[TRY IT] Output every record below exactly.

[Stored items]

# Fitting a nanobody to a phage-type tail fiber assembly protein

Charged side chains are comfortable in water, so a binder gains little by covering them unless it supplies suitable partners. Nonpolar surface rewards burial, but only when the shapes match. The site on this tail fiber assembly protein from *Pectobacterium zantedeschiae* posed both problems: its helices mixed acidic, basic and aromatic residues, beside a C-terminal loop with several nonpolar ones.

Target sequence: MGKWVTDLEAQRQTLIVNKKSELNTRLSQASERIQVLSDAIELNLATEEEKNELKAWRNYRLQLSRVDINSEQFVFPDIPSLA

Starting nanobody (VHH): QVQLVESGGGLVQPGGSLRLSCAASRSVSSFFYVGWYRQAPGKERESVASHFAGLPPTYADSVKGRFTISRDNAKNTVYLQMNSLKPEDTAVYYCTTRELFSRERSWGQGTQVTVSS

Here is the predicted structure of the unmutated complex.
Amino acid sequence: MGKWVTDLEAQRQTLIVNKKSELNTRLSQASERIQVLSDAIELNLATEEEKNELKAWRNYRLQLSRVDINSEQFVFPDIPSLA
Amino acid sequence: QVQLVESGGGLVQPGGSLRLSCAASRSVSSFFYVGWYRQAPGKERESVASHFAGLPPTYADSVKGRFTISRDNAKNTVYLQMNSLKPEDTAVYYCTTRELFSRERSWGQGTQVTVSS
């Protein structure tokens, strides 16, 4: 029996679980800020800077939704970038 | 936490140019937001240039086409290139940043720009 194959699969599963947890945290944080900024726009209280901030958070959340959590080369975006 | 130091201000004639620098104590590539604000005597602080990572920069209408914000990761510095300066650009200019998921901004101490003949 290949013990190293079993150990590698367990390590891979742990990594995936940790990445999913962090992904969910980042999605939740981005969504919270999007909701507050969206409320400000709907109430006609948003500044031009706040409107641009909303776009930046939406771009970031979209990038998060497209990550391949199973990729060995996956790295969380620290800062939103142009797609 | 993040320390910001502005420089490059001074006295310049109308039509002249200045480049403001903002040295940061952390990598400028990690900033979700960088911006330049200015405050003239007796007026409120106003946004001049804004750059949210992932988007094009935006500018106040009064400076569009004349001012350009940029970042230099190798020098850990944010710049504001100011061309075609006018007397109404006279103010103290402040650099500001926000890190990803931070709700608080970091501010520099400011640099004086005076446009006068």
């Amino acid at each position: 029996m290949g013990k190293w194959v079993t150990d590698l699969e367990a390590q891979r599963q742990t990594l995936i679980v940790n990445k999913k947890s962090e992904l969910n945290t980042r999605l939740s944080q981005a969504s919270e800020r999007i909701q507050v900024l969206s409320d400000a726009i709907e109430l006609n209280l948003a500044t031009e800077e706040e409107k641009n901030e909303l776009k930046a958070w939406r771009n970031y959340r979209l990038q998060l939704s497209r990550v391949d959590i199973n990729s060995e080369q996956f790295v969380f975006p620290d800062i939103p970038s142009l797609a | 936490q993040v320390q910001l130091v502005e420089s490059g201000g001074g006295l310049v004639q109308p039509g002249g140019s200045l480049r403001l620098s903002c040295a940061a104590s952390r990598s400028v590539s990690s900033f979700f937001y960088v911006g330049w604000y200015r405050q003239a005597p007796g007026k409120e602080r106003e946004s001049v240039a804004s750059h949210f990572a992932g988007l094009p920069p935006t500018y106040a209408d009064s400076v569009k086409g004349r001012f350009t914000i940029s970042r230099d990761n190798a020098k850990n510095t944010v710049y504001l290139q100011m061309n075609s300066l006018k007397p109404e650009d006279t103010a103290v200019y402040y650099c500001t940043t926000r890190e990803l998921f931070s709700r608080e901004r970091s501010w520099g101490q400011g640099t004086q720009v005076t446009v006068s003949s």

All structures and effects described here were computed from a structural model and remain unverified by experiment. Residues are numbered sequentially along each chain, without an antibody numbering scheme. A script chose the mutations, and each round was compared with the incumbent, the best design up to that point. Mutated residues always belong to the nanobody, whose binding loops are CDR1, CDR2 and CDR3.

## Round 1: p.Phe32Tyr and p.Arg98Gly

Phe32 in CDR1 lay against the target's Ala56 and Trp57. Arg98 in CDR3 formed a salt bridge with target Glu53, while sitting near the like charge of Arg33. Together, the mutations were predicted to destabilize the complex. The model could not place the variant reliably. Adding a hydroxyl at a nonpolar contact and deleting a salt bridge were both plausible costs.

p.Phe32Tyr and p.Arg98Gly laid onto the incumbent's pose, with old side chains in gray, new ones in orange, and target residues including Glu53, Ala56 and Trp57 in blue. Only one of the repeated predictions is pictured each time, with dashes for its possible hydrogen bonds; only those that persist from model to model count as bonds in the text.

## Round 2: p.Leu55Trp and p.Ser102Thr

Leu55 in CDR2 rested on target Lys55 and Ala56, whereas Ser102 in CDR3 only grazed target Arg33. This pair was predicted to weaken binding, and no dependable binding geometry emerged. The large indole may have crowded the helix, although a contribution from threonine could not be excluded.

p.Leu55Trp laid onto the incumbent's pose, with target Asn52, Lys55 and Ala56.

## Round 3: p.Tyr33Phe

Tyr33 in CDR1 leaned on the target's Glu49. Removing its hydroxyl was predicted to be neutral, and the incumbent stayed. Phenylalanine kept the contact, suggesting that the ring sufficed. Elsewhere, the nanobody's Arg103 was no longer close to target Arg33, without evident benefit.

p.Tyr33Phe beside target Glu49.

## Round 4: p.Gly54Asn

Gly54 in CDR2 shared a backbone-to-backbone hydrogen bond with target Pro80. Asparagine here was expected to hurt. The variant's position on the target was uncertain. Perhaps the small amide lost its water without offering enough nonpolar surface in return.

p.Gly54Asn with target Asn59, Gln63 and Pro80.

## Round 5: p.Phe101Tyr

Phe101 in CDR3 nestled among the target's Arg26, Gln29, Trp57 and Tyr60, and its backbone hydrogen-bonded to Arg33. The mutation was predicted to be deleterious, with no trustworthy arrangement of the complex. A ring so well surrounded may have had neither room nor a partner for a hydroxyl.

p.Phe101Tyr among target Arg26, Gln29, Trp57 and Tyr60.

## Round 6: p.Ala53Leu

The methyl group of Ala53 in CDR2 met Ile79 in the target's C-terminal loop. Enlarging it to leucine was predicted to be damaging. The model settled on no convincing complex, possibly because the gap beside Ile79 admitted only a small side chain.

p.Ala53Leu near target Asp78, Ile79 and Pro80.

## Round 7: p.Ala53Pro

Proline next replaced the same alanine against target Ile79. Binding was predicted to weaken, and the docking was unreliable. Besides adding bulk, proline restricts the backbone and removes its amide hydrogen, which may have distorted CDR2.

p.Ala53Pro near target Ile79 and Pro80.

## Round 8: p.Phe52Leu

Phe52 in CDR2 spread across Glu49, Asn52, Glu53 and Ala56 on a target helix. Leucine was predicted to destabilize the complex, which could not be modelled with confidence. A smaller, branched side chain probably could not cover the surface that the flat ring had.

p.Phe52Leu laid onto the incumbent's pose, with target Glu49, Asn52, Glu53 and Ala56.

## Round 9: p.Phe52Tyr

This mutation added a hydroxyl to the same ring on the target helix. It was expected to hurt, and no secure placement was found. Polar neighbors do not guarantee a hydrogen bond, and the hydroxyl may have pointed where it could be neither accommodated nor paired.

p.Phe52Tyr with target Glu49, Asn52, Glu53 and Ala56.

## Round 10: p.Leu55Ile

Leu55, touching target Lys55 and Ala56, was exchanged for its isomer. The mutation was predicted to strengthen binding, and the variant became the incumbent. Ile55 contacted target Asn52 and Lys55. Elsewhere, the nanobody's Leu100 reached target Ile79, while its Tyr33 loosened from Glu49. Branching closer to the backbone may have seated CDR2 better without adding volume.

[PROBLEM SOLUTION]
# Fitting a nanobody to a phage-type tail fiber assembly protein

Charged side chains are comfortable in water, so a binder gains little by covering them unless it supplies suitable partners. Nonpolar surface rewards burial, but only when the shapes match. The site on this tail fiber assembly protein from *Pectobacterium zantedeschiae* posed both problems: its helices mixed acidic, basic and aromatic residues, beside a C-terminal loop with several nonpolar ones.

Target sequence: MGKWVTDLEAQRQTLIVNKKSELNTRLSQASERIQVLSDAIELNLATEEEKNELKAWRNYRLQLSRVDINSEQFVFPDIPSLA

Starting nanobody (VHH): QVQLVESGGGLVQPGGSLRLSCAASRSVSSFFYVGWYRQAPGKERESVASHFAGLPPTYADSVKGRFTISRDNAKNTVYLQMNSLKPEDTAVYYCTTRELFSRERSWGQGTQVTVSS

Here is the predicted structure of the unmutated complex.
Amino acid sequence: MGKWVTDLEAQRQTLIVNKKSELNTRLSQASERIQVLSDAIELNLATEEEKNELKAWRNYRLQLSRVDINSEQFVFPDIPSLA
Amino acid sequence: QVQLVESGGGLVQPGGSLRLSCAASRSVSSFFYVGWYRQAPGKERESVASHFAGLPPTYADSVKGRFTISRDNAKNTVYLQMNSLKPEDTAVYYCTTRELFSRERSWGQGTQVTVSS
């Protein structure tokens, strides 16, 4: 029996679980800020800077939704970038 | 936490140019937001240039086409290139940043720009 194959699969599963947890945290944080900024726009209280901030958070959340959590080369975006 | 130091201000004639620098104590590539604000005597602080990572920069209408914000990761510095300066650009200019998921901004101490003949 290949013990190293079993150990590698367990390590891979742990990594995936940790990445999913962090992904969910980042999605939740981005969504919270999007909701507050969206409320400000709907109430006609948003500044031009706040409107641009909303776009930046939406771009970031979209990038998060497209990550391949199973990729060995996956790295969380620290800062939103142009797609 | 993040320390910001502005420089490059001074006295310049109308039509002249200045480049403001903002040295940061952390990598400028990690900033979700960088911006330049200015405050003239007796007026409120106003946004001049804004750059949210992932988007094009935006500018106040009064400076569009004349001012350009940029970042230099190798020098850990944010710049504001100011061309075609006018007397109404006279103010103290402040650099500001926000890190990803931070709700608080970091501010520099400011640099004086005076446009006068």
């Amino acid at each position: 029996m290949g013990k190293w194959v079993t150990d590698l699969e367990a390590q891979r599963q742990t990594l995936i679980v940790n990445k999913k947890s962090e992904l969910n945290t980042r999605l939740s944080q981005a969504s919270e800020r999007i909701q507050v900024l969206s409320d400000a726009i709907e109430l006609n209280l948003a500044t031009e800077e706040e409107k641009n901030e909303l776009k930046a958070w939406r771009n970031y959340r979209l990038q998060l939704s497209r990550v391949d959590i199973n990729s060995e080369q996956f790295v969380f975006p620290d800062i939103p970038s142009l797609a | 936490q993040v320390q910001l130091v502005e420089s490059g201000g001074g006295l310049v004639q109308p039509g002249g140019s200045l480049r403001l620098s903002c040295a940061a104590s952390r990598s400028v590539s990690s900033f979700f937001y960088v911006g330049w604000y200015r405050q003239a005597p007796g007026k409120e602080r106003e946004s001049v240039a804004s750059h949210f990572a992932g988007l094009p920069p935006t500018y106040a209408d009064s400076v569009k086409g004349r001012f350009t914000i940029s970042r230099d990761n190798a020098k850990n510095t944010v710049y504001l290139q100011m061309n075609s300066l006018k007397p109404e650009d006279t103010a103290v200019y402040y650099c500001t940043t926000r890190e990803l998921f931070s709700r608080e901004r970091s501010w520099g101490q400011g640099t004086q720009v005076t446009v006068s003949s």

All structures and effects described here were computed from a structural model and remain unverified by experiment. Residues are numbered sequentially along each chain, without an antibody numbering scheme. A script chose the mutations, and each round was compared with the incumbent, the best design up to that point. Mutated residues always belong to the nanobody, whose binding loops are CDR1, CDR2 and CDR3.

## Round 1: p.Phe32Tyr and p.Arg98Gly

Phe32 in CDR1 lay against the target's Ala56 and Trp57. Arg98 in CDR3 formed a salt bridge with target Glu53, while sitting near the like charge of Arg33. Together, the mutations were predicted to destabilize the complex. The model could not place the variant reliably. Adding a hydroxyl at a nonpolar contact and deleting a salt bridge were both plausible costs.

p.Phe32Tyr and p.Arg98Gly laid onto the incumbent's pose, with old side chains in gray, new ones in orange, and target residues including Glu53, Ala56 and Trp57 in blue. Only one of the repeated predictions is pictured each time, with dashes for its possible hydrogen bonds; only those that persist from model to model count as bonds in the text.

## Round 2: p.Leu55Trp and p.Ser102Thr

Leu55 in CDR2 rested on target Lys55 and Ala56, whereas Ser102 in CDR3 only grazed target Arg33. This pair was predicted to weaken binding, and no dependable binding geometry emerged. The large indole may have crowded the helix, although a contribution from threonine could not be excluded.

p.Leu55Trp laid onto the incumbent's pose, with target Asn52, Lys55 and Ala56.

## Round 3: p.Tyr33Phe

Tyr33 in CDR1 leaned on the target's Glu49. Removing its hydroxyl was predicted to be neutral, and the incumbent stayed. Phenylalanine kept the contact, suggesting that the ring sufficed. Elsewhere, the nanobody's Arg103 was no longer close to target Arg33, without evident benefit.

p.Tyr33Phe beside target Glu49.

## Round 4: p.Gly54Asn

Gly54 in CDR2 shared a backbone-to-backbone hydrogen bond with target Pro80. Asparagine here was expected to hurt. The variant's position on the target was uncertain. Perhaps the small amide lost its water without offering enough nonpolar surface in return.

p.Gly54Asn with target Asn59, Gln63 and Pro80.

## Round 5: p.Phe101Tyr

Phe101 in CDR3 nestled among the target's Arg26, Gln29, Trp57 and Tyr60, and its backbone hydrogen-bonded to Arg33. The mutation was predicted to be deleterious, with no trustworthy arrangement of the complex. A ring so well surrounded may have had neither room nor a partner for a hydroxyl.

p.Phe101Tyr among target Arg26, Gln29, Trp57 and Tyr60.

## Round 6: p.Ala53Leu

The methyl group of Ala53 in CDR2 met Ile79 in the target's C-terminal loop. Enlarging it to leucine was predicted to be damaging. The model settled on no convincing complex, possibly because the gap beside Ile79 admitted only a small side chain.

p.Ala53Leu near target Asp78, Ile79 and Pro80.

## Round 7: p.Ala53Pro

Proline next replaced the same alanine against target Ile79. Binding was predicted to weaken, and the docking was unreliable. Besides adding bulk, proline restricts the backbone and removes its amide hydrogen, which may have distorted CDR2.

p.Ala53Pro near target Ile79 and Pro80.

## Round 8: p.Phe52Leu

Phe52 in CDR2 spread across Glu49, Asn52, Glu53 and Ala56 on a target helix. Leucine was predicted to destabilize the complex, which could not be modelled with confidence. A smaller, branched side chain probably could not cover the surface that the flat ring had.

p.Phe52Leu laid onto the incumbent's pose, with target Glu49, Asn52, Glu53 and Ala56.

## Round 9: p.Phe52Tyr

This mutation added a hydroxyl to the same ring on the target helix. It was expected to hurt, and no secure placement was found. Polar neighbors do not guarantee a hydrogen bond, and the hydroxyl may have pointed where it could be neither accommodated nor paired.

p.Phe52Tyr with target Glu49, Asn52, Glu53 and Ala56.

## Round 10: p.Leu55Ile

Leu55, touching target Lys55 and Ala56, was exchanged for its isomer. The mutation was predicted to strengthen binding, and the variant became the incumbent. Ile55 contacted target Asn52 and Lys55. Elsewhere, the nanobody's Leu100 reached target Ile79, while its Tyr33 loosened from Glu49. Branching closer to the backbone may have seated CDR2 better without adding volume.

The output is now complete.